The Diary of Southern Lifestyle Author Pat Branning

St. Helena Island Praline Bars - Oh My!

An island with a deep rooted connection to pecans through its agricultural history and its historic plantations. The Great Pecan Wars were serious business!

Patricia A Branning's avatar
Patricia A Branning
Apr 18, 2026
∙ Paid

St. Helena Island is a magical place on the South Carolina coastline, just a few miles from Beaufort, where African American men and women have farmed this land and fished this water for centuries--first as plantation slaves, then as freedmen. It's now one of the last communities on the East Coast that hasn't been swallowed up by development and tourism.

There was a time when I lived near Colonel Rathbun’s Brickyard Point Farm on Lady’s Island. He grew some of the finest pecans in all of Beaufort County.

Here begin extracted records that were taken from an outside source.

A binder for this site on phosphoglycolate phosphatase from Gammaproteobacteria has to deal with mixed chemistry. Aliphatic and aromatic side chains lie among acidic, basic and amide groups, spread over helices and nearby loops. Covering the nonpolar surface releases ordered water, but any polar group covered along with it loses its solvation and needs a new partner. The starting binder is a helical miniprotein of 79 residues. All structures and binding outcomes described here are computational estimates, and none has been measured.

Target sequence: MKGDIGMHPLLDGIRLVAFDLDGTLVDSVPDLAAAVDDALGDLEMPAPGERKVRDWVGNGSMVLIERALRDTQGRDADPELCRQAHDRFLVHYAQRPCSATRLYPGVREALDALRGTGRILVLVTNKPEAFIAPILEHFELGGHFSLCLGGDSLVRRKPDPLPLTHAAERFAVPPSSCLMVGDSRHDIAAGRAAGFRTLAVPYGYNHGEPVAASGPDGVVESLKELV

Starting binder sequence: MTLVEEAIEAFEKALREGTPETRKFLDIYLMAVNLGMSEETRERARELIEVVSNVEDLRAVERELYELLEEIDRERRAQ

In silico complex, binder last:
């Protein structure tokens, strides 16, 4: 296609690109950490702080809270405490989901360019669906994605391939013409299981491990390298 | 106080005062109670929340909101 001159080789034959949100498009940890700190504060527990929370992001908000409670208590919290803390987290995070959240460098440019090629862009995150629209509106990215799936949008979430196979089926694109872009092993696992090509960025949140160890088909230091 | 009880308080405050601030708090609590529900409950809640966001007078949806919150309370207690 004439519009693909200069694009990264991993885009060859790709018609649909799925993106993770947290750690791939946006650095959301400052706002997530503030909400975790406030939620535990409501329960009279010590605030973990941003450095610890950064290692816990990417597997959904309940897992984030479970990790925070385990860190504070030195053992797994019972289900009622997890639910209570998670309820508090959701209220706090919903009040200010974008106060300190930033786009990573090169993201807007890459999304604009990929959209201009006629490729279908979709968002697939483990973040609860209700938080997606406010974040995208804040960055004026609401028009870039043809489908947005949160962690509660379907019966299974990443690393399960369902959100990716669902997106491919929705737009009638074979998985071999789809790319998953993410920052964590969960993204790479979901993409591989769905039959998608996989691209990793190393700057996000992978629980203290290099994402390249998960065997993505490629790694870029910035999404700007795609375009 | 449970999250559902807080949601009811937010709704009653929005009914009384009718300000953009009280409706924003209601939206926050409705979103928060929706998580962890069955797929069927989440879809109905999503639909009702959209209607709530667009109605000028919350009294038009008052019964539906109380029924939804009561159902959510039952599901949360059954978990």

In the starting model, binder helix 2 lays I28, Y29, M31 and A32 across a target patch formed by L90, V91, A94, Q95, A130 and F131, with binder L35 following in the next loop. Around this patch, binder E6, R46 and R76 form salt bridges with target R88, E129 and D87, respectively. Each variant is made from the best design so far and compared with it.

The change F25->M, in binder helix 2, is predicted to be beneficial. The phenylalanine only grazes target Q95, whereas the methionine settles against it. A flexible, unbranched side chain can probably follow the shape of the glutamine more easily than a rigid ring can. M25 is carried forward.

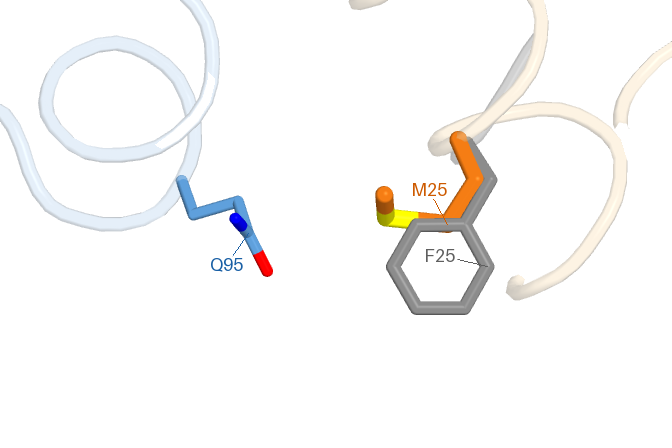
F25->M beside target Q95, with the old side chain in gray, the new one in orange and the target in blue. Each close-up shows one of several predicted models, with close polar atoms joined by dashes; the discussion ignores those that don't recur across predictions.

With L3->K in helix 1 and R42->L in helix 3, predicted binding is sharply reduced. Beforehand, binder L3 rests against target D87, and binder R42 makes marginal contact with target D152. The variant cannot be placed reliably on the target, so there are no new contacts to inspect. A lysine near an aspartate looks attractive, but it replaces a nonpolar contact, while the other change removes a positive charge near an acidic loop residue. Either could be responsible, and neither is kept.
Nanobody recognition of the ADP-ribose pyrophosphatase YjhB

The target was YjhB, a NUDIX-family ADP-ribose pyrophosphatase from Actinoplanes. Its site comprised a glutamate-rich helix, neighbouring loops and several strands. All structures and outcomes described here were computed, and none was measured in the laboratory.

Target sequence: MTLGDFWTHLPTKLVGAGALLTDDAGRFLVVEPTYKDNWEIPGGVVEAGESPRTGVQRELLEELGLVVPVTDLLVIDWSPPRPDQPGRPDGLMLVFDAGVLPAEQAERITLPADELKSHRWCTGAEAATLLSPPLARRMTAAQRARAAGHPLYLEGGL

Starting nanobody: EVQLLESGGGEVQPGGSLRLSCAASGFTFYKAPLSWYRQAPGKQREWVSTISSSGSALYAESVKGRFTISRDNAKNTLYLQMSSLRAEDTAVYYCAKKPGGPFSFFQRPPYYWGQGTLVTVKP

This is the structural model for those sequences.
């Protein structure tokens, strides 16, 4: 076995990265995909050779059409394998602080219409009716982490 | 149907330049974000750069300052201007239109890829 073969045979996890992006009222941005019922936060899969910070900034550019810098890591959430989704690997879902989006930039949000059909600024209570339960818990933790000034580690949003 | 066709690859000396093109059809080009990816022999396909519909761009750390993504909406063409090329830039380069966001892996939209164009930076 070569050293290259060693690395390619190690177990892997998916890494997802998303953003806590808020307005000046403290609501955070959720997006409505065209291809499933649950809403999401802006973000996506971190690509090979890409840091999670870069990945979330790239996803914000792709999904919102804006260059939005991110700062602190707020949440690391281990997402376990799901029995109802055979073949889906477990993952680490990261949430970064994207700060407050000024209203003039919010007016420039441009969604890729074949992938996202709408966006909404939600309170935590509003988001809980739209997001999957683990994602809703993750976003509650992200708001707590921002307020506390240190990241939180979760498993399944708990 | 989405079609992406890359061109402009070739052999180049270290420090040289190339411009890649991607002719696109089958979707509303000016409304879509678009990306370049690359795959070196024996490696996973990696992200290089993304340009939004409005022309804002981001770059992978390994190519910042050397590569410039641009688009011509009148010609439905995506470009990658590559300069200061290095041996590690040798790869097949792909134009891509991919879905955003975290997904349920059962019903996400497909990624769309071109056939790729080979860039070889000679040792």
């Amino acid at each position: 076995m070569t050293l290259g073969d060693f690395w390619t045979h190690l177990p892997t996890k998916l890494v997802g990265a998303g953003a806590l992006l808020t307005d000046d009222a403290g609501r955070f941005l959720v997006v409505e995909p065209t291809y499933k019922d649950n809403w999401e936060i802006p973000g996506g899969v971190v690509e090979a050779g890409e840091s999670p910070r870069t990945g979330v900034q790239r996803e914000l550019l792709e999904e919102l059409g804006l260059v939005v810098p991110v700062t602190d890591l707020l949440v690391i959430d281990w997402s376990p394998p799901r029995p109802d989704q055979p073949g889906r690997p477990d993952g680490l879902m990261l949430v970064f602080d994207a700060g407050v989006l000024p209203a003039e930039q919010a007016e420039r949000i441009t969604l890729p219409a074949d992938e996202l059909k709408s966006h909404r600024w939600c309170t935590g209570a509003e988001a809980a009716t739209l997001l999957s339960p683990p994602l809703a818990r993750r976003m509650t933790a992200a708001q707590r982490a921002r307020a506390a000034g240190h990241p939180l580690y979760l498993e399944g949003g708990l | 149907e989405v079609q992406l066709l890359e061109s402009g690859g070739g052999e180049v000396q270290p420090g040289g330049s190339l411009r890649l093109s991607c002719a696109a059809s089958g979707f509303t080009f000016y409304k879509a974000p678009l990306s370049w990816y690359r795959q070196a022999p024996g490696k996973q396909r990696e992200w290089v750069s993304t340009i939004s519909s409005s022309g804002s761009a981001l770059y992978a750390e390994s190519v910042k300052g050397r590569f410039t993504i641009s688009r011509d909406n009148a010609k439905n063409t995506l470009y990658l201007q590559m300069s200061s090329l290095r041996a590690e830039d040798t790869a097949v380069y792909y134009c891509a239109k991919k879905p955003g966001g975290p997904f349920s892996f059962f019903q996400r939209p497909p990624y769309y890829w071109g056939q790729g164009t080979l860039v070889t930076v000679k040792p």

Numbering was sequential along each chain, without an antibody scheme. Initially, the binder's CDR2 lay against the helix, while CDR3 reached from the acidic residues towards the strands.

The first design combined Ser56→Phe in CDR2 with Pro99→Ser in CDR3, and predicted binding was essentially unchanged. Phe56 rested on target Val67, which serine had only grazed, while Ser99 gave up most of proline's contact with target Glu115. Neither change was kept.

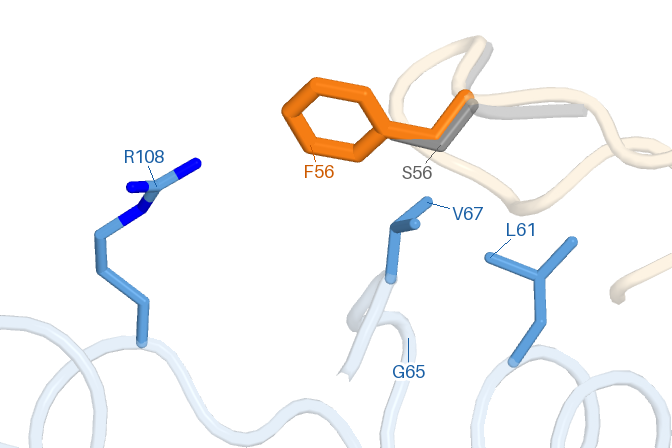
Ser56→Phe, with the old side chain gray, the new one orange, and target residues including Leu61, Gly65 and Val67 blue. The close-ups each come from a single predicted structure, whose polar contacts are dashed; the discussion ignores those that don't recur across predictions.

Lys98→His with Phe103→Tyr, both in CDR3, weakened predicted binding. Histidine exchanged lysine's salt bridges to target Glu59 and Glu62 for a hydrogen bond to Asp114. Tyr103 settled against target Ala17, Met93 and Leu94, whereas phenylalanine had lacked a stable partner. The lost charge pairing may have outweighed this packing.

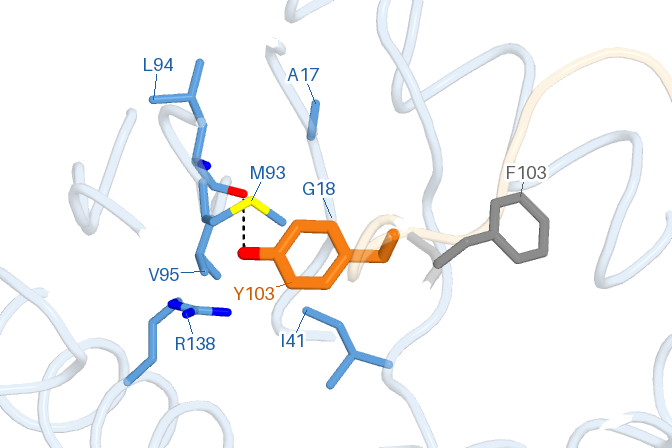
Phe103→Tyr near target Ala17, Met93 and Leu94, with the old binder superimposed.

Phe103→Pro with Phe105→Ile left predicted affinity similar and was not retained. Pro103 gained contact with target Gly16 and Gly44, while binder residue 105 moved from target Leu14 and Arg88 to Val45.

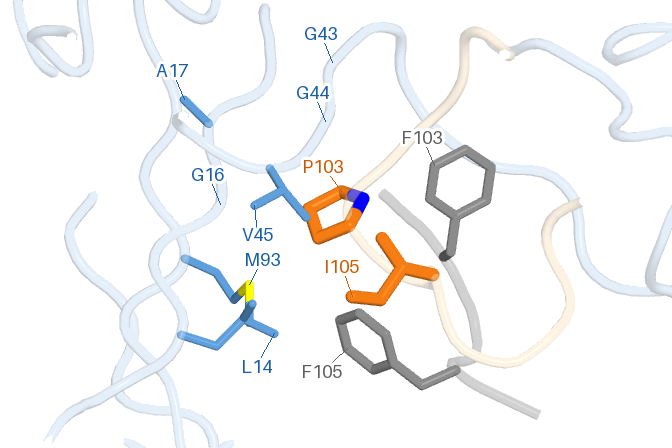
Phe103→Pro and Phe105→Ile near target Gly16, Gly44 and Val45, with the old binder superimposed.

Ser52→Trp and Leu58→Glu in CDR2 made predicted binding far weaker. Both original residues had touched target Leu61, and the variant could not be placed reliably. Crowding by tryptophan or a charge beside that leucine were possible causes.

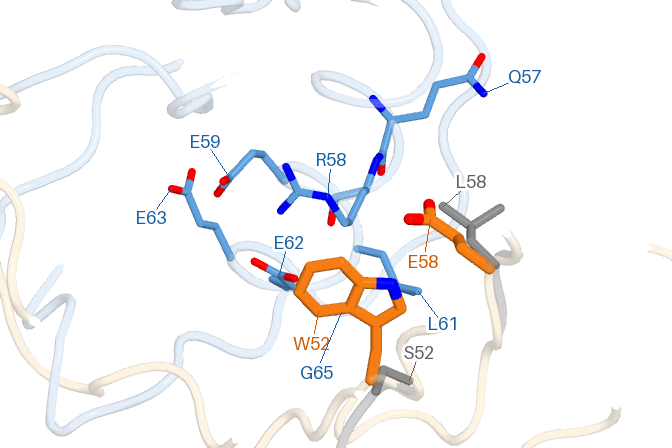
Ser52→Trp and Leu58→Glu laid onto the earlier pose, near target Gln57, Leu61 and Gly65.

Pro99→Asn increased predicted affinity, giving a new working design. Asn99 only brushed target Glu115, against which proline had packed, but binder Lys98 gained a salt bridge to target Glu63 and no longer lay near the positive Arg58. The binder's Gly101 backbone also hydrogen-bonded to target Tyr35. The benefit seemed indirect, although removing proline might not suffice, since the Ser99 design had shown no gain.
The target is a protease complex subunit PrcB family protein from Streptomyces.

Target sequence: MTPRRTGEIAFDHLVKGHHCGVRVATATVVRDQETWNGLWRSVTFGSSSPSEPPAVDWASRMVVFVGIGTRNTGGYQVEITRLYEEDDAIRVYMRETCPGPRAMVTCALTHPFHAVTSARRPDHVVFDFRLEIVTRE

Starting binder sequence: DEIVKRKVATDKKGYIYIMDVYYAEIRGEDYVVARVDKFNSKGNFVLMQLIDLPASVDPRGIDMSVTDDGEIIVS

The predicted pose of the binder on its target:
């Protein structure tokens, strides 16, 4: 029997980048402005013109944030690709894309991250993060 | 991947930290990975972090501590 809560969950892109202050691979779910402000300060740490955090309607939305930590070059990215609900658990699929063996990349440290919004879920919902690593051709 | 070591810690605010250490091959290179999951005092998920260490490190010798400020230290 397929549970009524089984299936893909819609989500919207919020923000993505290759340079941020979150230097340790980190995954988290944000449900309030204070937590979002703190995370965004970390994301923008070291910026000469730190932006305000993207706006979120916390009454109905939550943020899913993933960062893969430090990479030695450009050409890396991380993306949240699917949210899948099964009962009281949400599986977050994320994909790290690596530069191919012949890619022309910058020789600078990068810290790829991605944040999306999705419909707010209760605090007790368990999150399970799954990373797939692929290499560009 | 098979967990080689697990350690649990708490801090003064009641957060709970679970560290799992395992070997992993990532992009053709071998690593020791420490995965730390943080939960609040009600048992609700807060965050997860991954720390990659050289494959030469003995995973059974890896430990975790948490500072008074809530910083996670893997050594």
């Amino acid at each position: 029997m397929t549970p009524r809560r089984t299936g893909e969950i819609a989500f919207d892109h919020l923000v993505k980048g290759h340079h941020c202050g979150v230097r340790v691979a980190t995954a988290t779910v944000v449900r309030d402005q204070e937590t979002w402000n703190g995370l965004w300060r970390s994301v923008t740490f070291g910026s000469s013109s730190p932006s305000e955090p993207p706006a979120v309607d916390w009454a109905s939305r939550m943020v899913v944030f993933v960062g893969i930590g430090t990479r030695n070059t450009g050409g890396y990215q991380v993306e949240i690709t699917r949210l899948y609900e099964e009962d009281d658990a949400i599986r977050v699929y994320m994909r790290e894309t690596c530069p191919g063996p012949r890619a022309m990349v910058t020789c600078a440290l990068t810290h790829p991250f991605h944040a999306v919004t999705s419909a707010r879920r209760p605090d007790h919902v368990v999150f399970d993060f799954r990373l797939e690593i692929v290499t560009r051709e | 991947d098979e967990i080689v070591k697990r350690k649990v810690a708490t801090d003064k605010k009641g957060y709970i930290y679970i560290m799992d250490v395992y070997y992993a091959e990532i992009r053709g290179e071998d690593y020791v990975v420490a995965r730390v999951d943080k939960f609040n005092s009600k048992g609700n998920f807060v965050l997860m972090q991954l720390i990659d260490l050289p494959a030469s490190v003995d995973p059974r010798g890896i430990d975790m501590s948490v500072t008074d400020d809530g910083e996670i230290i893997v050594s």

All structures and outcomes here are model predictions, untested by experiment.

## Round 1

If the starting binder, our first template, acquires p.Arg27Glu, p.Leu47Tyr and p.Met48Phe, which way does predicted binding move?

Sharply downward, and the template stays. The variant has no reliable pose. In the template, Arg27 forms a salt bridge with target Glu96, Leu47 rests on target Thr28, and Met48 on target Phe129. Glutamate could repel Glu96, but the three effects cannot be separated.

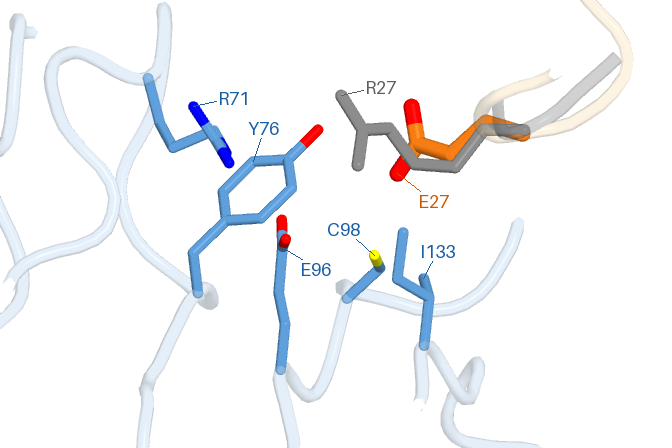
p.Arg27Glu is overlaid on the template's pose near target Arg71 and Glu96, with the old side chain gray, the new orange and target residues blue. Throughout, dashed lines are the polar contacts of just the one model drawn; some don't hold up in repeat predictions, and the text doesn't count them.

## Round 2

Living near Brickyard Point Farms meant two things: beautiful views and a front-row seat to Colonel Rathbun’s nightly tactical warfare.

When I met him, the Colonel was locked in a high-stakes, midnight standoff with the local deer and raccoons—critters who clearly viewed his pecans and vegetables as an all-you-can-eat Lowcountry buffet. Every morning, he’d recount the previous night’s skirmishes with the intensity of a four-star general, while the raccoons were likely back in the woods, patting their bellies and planning their next heist.

One afternoon, the Colonel marched up with the triumphant grin of a man who had finally outsmarted Mother Nature herself. He announced that the “Great Pecan War” was officially over. His secret weapon? High-tech surveillance? Electrified fencing?

Nope. A portable radio.

He simply marched out and plopped that little radio right in the middle of the field, cranking up the volume. Apparently, the deer weren’t fans of local talk radio or 40s swing, because he swore it scared them halfway to Beaufort.

There’s just something delightful about the image of a band of masked raccoons approaching a vegetable patch, only to be thwarted by the sudden, tinny sound of a weather report or a catchy show tune. It turns out, in the battle of Man vs. Nature, sometimes all you need is a good signal and some static to reclaim your crops!